Figure 3: Protein kinase inhibitor promiscuity as a function of binding site sequence similarity.
(a,b) The full-length sequence of human protein tyrosine kinase HCK (a), where the amino acids surrounding the ATP binding site are color-coded by their distance from the binding site surface when mapped onto the canonical protein kinase structure (b). (c) Multidimensional scaling of the human kinome to cluster kinases using full sequences reveals that the kinases cluster into discrete families. (d) Multidimensional scaling of the same kinases using the binding site–weighted sequences as defined in a and b reveals the breakdown of the subfamily clustering and the similarity at the binding site level of many diverse protein kinases. Graphic courtesy of Colin Groom (Cambridge Crystallographic Data Centre, Cambridge, UK).

Fusing multiple prediction methods is likely to improve the overall success rates of in silico lead identification. Once a lead is identified, the second computational design problem lies in the constraints of optimizing in multiple dimensions. If we assume, as the data suggest, that very few drugs are truly selective, then most biologically active small molecules have a degree of promiscuity by their nature. The challenge for medicinal chemists is to understand the profile of each compound, to fine tune the profile, and then to select for clinical development those compounds whose profiles maximally modulate a disease network with the minimum level of toxicity and side effects.

Conclusion
Network pharmacology is an approach to drug design that encompasses systems biology, network analysis, connectivity, redundancy and pleiotropy. Network pharmacology offers a way of thinking about drug discovery that simultaneously embraces efforts to improve clinical efficacy and understand side effects and toxicity—two of the most important reasons for failure. A variety of studies have shown the power of network analysis in understanding biological systems. Furthermore, emergent phenotypes beyond those seen in single-gene deletion experiments have been observed through synthetic behaviors, combinations and chemical biology probes. The biological rationale for considering multitarget strategies over single-target approaches is compelling, yet such strategies are at present a minority activity in the pharmaceutical industry.

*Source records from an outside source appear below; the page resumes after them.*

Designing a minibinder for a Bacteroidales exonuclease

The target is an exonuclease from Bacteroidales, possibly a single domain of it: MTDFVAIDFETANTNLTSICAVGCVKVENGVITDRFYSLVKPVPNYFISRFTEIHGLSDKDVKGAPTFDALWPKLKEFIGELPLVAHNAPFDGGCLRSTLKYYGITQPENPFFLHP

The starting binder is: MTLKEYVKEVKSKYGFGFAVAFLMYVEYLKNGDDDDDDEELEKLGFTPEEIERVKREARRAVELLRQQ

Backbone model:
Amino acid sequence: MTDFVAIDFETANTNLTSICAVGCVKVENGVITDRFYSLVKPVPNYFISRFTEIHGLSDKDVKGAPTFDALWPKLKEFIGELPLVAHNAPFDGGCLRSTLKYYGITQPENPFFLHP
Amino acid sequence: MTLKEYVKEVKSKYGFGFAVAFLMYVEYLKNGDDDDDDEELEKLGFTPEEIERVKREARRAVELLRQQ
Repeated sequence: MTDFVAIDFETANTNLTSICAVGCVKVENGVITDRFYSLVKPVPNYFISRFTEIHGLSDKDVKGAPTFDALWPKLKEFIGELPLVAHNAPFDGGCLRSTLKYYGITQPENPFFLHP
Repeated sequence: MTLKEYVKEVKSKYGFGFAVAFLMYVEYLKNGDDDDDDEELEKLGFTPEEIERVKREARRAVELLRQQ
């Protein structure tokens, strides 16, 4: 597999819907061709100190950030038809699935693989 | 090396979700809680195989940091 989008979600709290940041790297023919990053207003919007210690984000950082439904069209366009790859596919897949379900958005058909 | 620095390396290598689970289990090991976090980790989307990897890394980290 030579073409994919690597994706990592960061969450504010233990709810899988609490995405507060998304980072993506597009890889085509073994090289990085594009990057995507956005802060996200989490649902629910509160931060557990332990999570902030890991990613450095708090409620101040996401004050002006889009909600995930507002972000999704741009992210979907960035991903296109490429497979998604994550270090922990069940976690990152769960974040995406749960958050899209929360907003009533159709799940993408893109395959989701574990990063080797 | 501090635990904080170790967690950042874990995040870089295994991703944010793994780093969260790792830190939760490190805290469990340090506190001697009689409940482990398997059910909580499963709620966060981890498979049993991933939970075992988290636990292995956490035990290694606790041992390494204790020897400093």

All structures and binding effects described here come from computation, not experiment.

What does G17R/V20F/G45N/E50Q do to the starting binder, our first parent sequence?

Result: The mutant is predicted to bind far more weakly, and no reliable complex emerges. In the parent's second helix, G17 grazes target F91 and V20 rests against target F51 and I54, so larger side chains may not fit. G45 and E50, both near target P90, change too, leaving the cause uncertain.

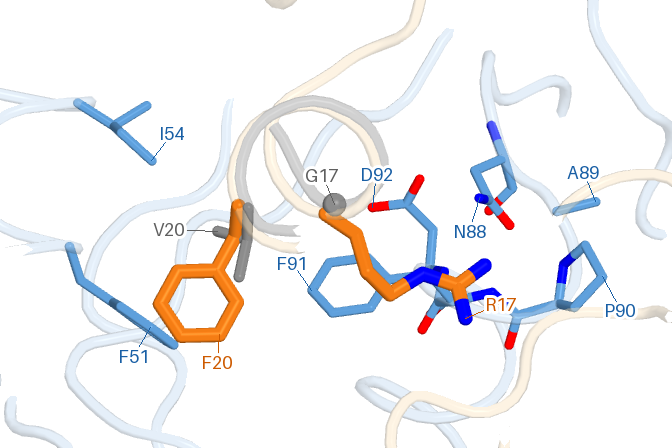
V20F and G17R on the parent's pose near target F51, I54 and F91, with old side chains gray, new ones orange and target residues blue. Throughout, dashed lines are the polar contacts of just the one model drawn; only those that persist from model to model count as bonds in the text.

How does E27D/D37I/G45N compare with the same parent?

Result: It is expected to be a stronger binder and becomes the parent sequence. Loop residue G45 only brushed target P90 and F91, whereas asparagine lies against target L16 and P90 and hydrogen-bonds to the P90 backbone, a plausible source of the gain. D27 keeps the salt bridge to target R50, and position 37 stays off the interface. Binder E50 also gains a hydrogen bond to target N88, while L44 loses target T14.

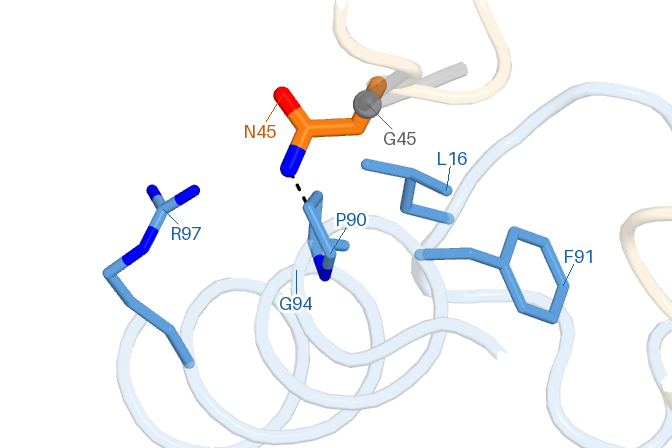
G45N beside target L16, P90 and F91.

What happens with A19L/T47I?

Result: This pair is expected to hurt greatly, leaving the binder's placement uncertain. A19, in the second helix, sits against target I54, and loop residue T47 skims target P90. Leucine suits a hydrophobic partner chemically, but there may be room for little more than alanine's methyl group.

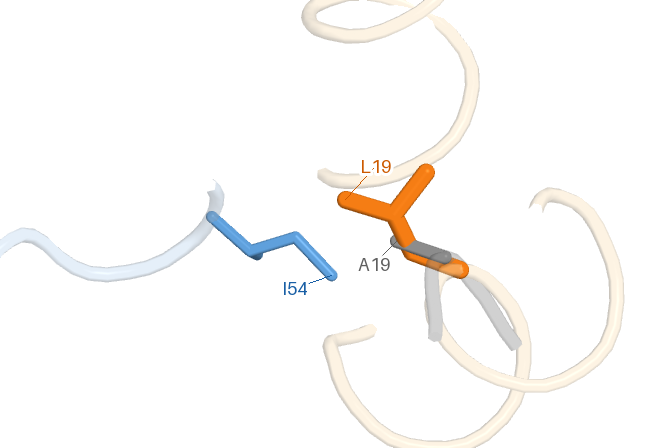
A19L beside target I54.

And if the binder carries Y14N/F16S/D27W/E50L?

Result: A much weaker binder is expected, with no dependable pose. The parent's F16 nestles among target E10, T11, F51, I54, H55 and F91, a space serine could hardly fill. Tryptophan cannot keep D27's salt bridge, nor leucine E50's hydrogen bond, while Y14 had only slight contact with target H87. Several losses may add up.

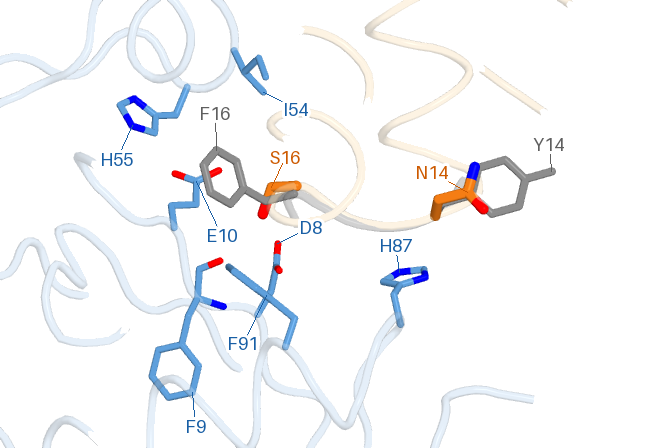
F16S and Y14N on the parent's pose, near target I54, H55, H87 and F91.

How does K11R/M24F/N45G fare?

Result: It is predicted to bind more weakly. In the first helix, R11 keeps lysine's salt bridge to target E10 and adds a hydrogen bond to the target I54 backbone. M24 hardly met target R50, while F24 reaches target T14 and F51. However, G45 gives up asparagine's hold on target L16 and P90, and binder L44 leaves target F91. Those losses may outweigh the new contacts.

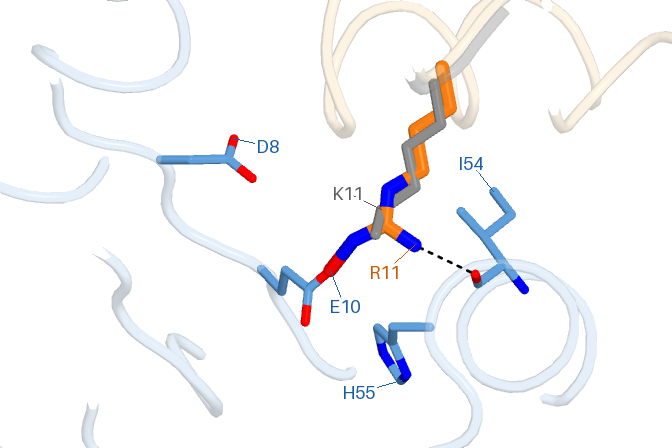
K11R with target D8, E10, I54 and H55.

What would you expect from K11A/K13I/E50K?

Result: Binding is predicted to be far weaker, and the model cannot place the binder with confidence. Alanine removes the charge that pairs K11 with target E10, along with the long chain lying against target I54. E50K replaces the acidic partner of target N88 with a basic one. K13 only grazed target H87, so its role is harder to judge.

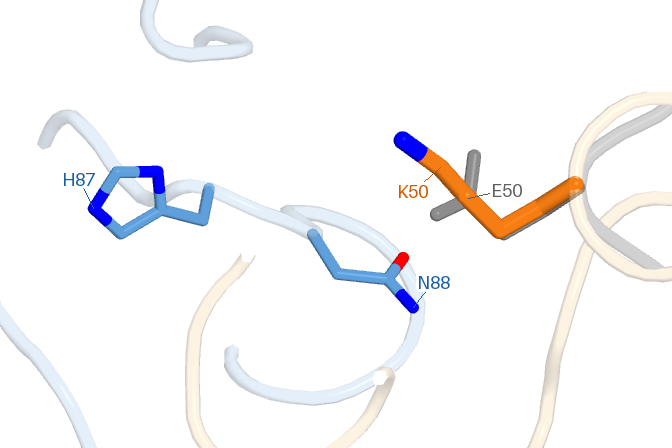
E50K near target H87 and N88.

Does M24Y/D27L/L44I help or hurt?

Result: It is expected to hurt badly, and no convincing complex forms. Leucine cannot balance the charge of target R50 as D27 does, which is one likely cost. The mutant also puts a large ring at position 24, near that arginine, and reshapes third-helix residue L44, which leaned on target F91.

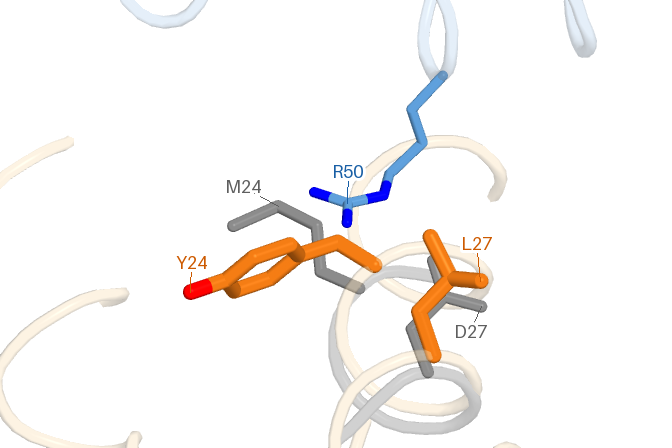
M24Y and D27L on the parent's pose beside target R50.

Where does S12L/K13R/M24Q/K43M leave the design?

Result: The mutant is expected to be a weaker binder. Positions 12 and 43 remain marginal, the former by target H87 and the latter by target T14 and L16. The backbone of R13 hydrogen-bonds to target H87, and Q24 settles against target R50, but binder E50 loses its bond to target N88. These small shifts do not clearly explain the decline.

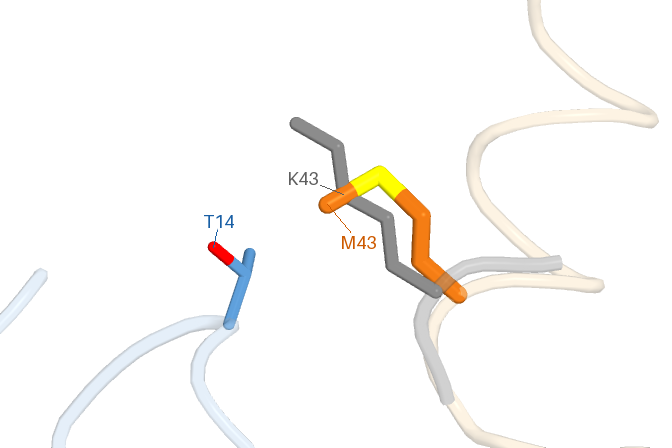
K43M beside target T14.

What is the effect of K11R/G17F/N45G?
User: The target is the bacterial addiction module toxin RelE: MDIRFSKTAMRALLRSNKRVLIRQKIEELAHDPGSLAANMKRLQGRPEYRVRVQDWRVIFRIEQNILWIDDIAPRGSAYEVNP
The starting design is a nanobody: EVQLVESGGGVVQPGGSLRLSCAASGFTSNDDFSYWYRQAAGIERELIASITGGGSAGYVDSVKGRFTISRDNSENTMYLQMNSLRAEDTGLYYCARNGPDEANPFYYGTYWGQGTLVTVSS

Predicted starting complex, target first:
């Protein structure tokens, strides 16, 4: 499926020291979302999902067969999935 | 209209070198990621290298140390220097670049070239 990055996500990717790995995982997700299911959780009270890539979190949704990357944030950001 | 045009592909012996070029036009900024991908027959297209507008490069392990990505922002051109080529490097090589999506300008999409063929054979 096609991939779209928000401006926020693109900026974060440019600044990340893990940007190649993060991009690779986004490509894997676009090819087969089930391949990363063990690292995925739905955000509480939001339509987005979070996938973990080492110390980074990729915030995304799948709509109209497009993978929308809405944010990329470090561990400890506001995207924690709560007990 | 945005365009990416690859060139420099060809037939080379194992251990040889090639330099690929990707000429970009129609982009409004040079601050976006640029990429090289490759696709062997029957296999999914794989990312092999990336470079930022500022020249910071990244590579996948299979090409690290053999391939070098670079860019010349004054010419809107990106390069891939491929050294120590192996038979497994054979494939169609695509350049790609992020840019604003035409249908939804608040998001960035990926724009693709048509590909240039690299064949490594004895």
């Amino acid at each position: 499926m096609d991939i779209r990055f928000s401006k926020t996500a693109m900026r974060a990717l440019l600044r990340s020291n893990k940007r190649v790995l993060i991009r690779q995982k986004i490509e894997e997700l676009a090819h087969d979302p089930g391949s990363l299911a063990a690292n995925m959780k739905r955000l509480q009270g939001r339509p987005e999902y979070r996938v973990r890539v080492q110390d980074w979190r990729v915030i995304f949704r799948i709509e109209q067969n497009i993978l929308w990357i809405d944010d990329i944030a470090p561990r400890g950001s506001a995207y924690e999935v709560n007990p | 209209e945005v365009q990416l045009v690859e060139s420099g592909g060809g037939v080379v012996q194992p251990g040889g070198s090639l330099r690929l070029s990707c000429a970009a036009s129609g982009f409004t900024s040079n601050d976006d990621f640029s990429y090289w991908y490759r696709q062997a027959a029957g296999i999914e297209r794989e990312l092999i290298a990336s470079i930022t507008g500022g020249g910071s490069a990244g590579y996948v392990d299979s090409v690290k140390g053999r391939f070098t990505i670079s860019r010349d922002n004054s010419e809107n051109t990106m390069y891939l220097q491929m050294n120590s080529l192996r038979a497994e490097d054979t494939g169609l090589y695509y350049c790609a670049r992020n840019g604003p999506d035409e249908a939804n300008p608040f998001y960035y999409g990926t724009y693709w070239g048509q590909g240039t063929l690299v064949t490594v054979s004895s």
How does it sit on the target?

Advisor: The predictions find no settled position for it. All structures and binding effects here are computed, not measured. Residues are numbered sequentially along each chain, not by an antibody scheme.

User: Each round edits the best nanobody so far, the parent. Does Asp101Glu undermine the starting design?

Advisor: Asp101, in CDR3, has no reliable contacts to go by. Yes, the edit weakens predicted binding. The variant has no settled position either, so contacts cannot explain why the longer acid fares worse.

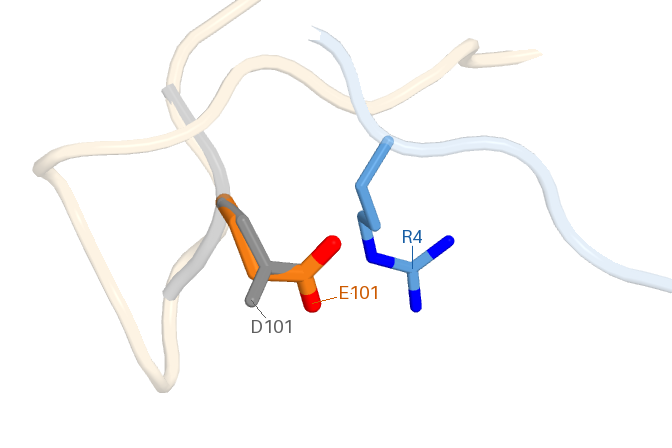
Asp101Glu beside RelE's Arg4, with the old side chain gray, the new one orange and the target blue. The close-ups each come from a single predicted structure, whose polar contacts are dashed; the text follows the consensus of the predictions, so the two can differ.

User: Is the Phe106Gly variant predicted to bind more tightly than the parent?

The reason is that optimizing multiple activities, while trying to balance drug-like properties and control unwanted off-target effects, is a difficult task. We do not yet have a robust set of design tools with which to apply this approach routinely. Structure-based drug design took nearly two decades of multiple, parallel technological improvements to arrive at its current mainstream position in medicinal chemistry. Developments in computer graphics, high-power radiation sources, computational processing power, refinement protocols, virtual screening and cryocrystallography were all necessary to create the environment for rapid, iterative structure-based drug discovery. To make network pharmacology commonplace, a different set of tools, concerned with combinatorial and network search algorithms and methods for predicting the biological profiles, will need to be refined. Network pharmacology re-introduces the old idea that understanding the biological and kinetic profile of the drug is more important than individual validation of targets or combinations of targets. In many ways, the network pharmacology strategy outlined here is a modern reinvention of Paul Janssen's original and incredibly successful methods of drug discovery, where side activities of compounds are explored through a broad spectrum of structure-activity relationships114. Given the crisis in translation facing the pharmaceutical industry, network pharmacology offers a new framework for thinking about how to innovate drug discovery, and thus it is an idea whose time has come.